It is often observed that every presheaf topos has enough projectives, as a corollary of the result that representables are projective and every presheaf is a colimit of representables. We also have that every topos has enough injectives.
In this paper, it is shown over the course of the first two sections that a localic topos $Sh(L)$ has enough projectives if and only if $L$ has a base of 'dislocable' objects.
On the other hand, there are certainly sheaf toposes without enough projectives: the references in this question suggest some examples even amongst toposes of sheaves on topological spaces.

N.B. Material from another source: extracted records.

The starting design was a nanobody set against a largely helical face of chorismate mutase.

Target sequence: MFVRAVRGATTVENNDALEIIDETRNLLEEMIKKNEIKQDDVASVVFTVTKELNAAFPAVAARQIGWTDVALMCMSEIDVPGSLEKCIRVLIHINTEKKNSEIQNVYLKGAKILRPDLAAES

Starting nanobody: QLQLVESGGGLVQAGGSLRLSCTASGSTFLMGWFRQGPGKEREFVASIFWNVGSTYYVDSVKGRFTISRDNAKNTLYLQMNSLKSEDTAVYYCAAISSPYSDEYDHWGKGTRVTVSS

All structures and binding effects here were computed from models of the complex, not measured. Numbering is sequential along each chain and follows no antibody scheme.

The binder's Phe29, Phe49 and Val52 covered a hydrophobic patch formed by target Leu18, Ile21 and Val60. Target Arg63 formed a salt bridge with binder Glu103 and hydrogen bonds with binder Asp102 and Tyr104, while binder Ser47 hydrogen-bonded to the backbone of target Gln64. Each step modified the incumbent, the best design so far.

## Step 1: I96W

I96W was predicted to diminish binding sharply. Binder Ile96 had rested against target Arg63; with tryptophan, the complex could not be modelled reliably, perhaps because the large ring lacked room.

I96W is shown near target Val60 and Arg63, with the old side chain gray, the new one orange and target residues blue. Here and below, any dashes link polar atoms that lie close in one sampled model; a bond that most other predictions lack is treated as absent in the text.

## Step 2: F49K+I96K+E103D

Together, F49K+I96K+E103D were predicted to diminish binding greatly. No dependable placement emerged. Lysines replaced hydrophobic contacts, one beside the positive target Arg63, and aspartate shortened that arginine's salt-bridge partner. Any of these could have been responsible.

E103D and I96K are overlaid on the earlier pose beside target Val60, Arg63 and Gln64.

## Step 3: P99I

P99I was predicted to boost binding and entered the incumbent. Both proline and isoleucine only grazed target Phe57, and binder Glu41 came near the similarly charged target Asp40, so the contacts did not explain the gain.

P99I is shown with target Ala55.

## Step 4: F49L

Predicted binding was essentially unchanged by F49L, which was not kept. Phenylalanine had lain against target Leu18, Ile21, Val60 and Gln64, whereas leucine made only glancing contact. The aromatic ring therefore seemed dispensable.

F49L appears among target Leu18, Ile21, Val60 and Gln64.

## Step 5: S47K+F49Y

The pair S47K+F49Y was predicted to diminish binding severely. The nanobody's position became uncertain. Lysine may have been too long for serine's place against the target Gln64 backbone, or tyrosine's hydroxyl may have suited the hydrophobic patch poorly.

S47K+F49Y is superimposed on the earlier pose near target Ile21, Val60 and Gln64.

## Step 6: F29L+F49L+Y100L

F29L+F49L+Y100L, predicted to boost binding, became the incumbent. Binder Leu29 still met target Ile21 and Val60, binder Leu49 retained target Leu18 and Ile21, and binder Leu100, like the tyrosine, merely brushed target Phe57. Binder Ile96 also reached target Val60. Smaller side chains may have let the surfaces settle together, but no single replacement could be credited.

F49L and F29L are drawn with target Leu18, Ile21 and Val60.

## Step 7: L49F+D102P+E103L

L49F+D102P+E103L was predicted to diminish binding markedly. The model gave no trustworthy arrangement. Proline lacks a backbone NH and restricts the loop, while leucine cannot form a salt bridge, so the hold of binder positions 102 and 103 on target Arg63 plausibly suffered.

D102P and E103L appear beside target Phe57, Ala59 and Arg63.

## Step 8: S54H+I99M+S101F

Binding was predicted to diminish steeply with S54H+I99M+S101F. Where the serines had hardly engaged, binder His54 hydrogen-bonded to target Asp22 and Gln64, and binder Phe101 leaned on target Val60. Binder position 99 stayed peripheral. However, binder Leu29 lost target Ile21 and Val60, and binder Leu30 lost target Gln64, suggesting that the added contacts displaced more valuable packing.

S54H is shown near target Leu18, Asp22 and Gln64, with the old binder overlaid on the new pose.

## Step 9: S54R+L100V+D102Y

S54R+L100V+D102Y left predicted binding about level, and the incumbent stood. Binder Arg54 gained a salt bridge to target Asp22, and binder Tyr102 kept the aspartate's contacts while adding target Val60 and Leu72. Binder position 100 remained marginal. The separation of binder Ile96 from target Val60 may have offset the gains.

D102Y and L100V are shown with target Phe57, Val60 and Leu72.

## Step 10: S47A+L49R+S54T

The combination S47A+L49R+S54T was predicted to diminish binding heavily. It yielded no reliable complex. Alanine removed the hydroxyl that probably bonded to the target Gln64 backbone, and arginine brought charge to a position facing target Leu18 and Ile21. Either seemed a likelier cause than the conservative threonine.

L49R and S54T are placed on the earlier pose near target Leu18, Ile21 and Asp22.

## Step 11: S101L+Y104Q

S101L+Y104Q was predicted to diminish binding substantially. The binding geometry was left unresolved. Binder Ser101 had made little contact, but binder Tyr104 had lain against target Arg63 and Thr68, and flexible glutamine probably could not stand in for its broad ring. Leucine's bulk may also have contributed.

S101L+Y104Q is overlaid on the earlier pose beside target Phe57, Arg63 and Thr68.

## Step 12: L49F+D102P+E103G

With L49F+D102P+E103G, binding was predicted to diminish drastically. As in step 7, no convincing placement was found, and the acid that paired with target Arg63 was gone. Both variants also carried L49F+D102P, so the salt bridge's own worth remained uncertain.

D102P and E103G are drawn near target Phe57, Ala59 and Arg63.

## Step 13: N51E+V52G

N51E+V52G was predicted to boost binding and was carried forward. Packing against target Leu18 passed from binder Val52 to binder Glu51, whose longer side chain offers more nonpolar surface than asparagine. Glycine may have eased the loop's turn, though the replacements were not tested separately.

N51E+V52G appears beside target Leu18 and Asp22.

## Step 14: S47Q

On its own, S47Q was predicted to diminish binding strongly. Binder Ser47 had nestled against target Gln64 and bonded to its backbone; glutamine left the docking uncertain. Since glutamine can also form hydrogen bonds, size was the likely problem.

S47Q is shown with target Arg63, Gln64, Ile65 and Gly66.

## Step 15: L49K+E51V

I would like to know whether there exists a reference characterising when $Sh(\mathcal{C},J)$ has enough projectives. Note that I am not looking for projectives in any internal category of modules, but in the set-valued sheaf topos. Of course, a characterisation for elementary toposes would be equally welcome.
I should note that this is a harder invariant of toposes to deal with than many, since the degenerate subtopos of any topos trivially has enough projectives, so there is no largest Grothendieck topology which ensures having enough projectives.
Update: Having recently rediscovered an interest in this question, I obtained the following result.
Lemma: A Grothendieck topos $\mathcal{E}$ has enough projectives if and only if it has a separating set of projective objects.
Proof: Consider an arbitrary separating set of objects $H$; each object of $H$ admits a jointly epic family of morphisms from projective objects by assumption. Since a coproduct of projective objects is projective (which we can verify directly from the universal properties of coproducts and projectives), each such family can be taken to contain just a single object, and this set $G$ of projective covers of objects in $H$ is a separating set for the topos. $\square$
This suggests that it may be possible to obtain a site-theoretic characterisation of toposes with enough projectives after all.